Hong Kong- and Macao-funded brokerages will be allowed to establish joint ventures on the Chinese mainland; meanwhile, mainland institutions that operate securities, funds and futures will be encouraged to develop branches overseas.

- Progress will be made in propelling the mutual recognition of domestic and Hong Kong funds, and also the steady advancement of the registration of Hong Kong mutual recognition funds on the Chinese mainland, and promoting exchanges and cooperation in cross-border supervision.

(Compiled by Beijing Review )

China's Securities Market

- As of the end of 2015, a total of 2,827 companies had been listed domestically, with a gross market value of 53.13 trillion yuan ($8.08 trillion).

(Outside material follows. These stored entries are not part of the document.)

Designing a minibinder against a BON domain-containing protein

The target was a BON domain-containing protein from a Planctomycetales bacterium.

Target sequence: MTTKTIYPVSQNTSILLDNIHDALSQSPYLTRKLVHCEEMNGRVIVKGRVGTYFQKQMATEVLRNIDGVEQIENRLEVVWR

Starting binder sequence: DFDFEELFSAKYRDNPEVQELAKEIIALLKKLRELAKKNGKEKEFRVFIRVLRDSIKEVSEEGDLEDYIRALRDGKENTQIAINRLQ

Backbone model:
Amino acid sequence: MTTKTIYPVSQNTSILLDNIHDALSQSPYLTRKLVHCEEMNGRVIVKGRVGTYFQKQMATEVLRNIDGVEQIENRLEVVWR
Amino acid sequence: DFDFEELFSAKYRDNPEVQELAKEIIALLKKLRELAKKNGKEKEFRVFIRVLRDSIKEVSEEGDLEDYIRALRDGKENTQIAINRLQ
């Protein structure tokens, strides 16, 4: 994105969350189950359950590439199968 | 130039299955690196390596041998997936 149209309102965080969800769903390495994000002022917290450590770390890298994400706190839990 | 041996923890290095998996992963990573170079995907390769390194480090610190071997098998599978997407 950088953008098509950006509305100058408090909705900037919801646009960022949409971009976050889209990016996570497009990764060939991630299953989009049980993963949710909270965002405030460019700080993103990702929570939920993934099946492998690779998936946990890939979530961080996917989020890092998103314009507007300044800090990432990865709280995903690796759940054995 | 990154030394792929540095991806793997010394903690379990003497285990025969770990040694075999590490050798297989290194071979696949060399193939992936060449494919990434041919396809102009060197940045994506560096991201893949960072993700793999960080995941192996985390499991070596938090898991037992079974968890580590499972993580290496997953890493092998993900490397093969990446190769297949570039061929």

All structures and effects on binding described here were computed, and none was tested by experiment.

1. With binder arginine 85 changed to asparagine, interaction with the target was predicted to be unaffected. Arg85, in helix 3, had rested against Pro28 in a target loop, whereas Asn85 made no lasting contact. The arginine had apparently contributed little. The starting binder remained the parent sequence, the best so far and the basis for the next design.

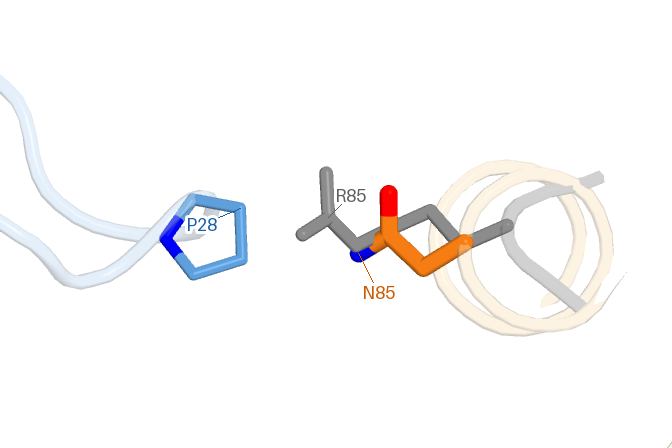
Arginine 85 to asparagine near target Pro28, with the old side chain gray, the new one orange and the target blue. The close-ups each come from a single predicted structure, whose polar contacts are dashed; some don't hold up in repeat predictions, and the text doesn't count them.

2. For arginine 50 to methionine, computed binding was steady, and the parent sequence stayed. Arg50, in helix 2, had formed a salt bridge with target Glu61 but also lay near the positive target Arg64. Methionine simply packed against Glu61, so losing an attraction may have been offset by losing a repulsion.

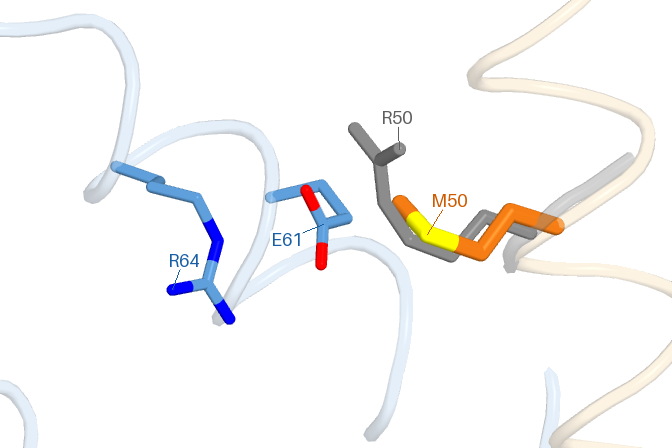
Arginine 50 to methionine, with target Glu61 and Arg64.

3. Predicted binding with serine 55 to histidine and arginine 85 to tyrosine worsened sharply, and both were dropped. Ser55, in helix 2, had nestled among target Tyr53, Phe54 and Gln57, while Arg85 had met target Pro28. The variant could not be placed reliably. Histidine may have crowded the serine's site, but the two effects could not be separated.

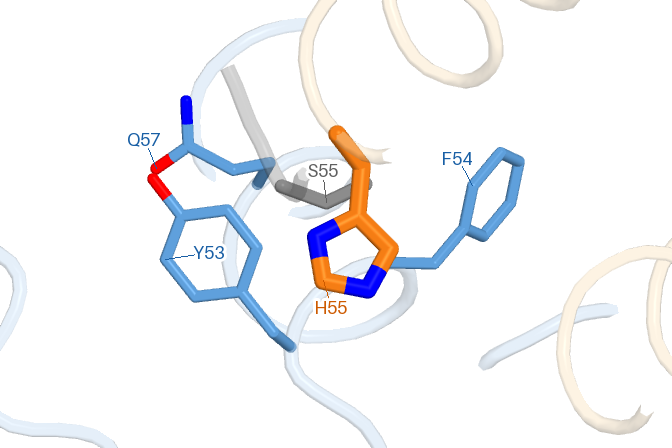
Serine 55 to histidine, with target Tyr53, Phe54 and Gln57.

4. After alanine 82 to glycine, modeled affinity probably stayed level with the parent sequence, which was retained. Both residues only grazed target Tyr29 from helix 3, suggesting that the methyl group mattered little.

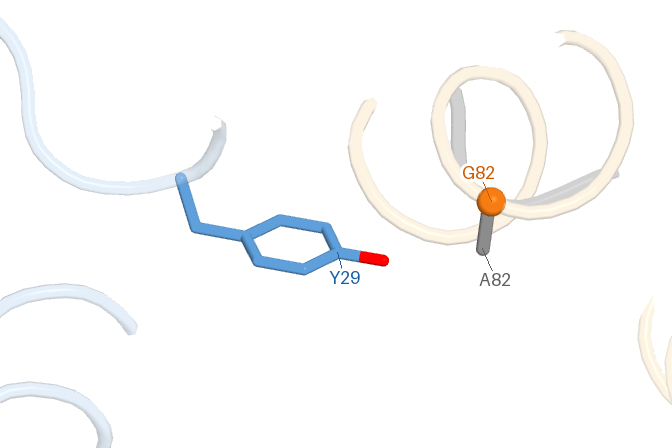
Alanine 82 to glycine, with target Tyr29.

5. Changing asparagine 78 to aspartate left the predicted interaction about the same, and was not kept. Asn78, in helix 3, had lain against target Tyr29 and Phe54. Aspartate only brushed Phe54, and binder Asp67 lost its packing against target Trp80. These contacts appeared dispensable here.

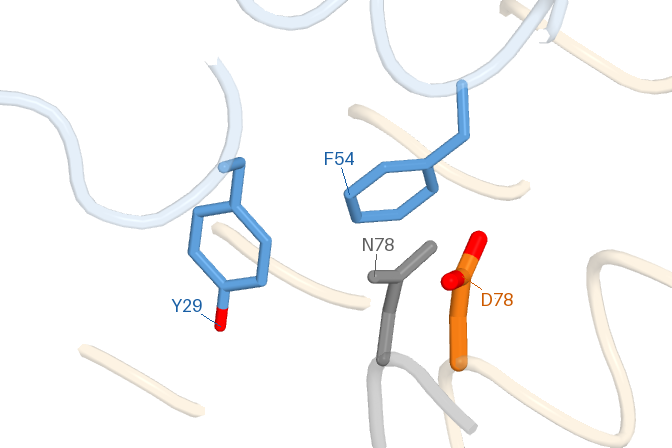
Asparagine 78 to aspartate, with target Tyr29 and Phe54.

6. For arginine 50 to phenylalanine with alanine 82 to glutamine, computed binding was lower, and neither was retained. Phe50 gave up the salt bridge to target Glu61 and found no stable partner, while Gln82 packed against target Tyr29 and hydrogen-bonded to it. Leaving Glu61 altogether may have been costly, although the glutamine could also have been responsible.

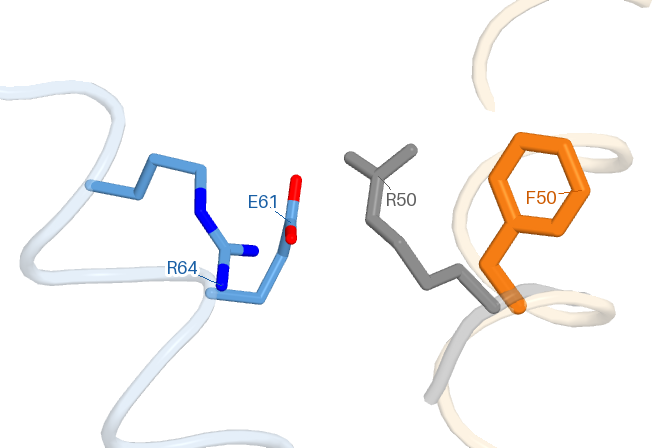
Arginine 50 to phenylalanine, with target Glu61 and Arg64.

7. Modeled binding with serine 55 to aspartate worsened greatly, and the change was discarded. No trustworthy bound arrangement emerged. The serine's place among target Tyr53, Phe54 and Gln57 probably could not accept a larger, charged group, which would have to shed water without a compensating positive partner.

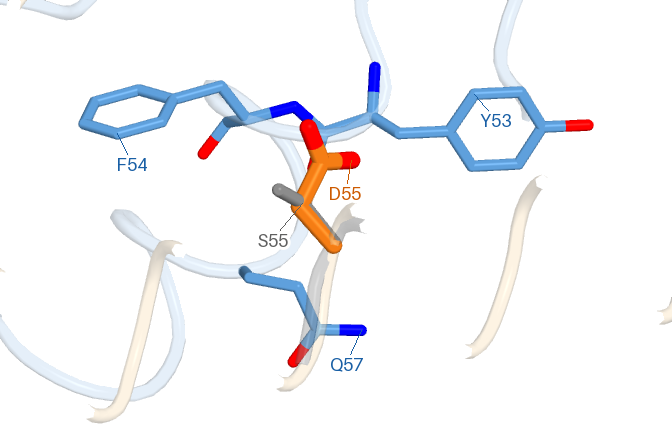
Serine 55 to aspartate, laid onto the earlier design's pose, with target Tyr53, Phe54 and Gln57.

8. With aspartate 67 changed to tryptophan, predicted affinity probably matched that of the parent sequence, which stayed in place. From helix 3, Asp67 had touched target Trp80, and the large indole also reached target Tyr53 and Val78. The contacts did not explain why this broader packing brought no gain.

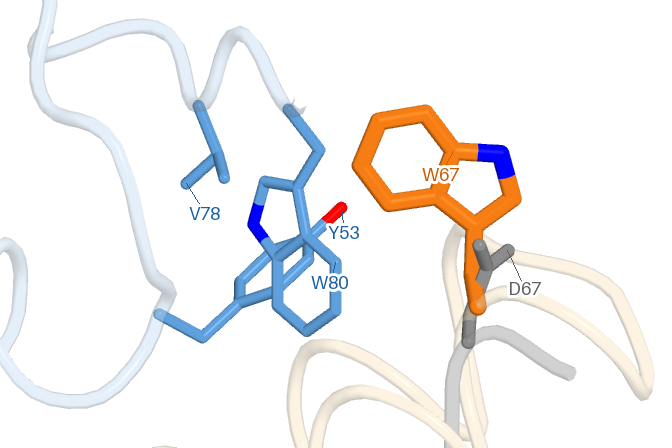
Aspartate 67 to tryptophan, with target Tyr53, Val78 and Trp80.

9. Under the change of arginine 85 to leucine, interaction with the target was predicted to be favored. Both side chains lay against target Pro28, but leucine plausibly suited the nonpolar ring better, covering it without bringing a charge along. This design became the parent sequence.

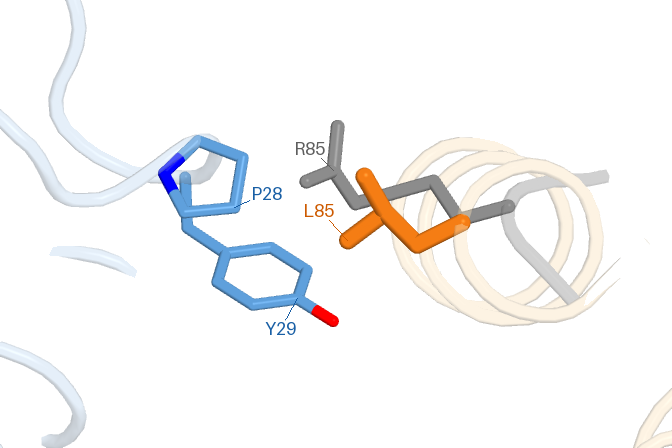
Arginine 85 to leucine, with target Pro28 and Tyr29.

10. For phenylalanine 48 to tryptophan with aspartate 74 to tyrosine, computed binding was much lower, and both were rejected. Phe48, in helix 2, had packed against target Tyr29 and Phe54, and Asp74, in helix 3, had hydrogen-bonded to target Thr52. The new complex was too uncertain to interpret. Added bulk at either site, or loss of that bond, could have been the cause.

- The total assets of the 125 securities companies amounted to 6.42 trillion yuan ($975.84 billion), with net assets reaching 1.45 trillion yuan ($220.4 billion), up 57 percent and 58 percent year on year, respectively.

- A total of 112 licensed asset management institutions operated with funds of 8.4 trillion yuan ($1.28 trillion), up 85 percent year on year.

- The total assets of the 150 futures companies stood at 93.22 billion yuan ($14.17 billion), up 30 percent year-on-year.

- Roughly 25,000 registered private equity management institutions operated funds of 5.1 trillion yuan ($775.2 billion), up 138 percent year on year.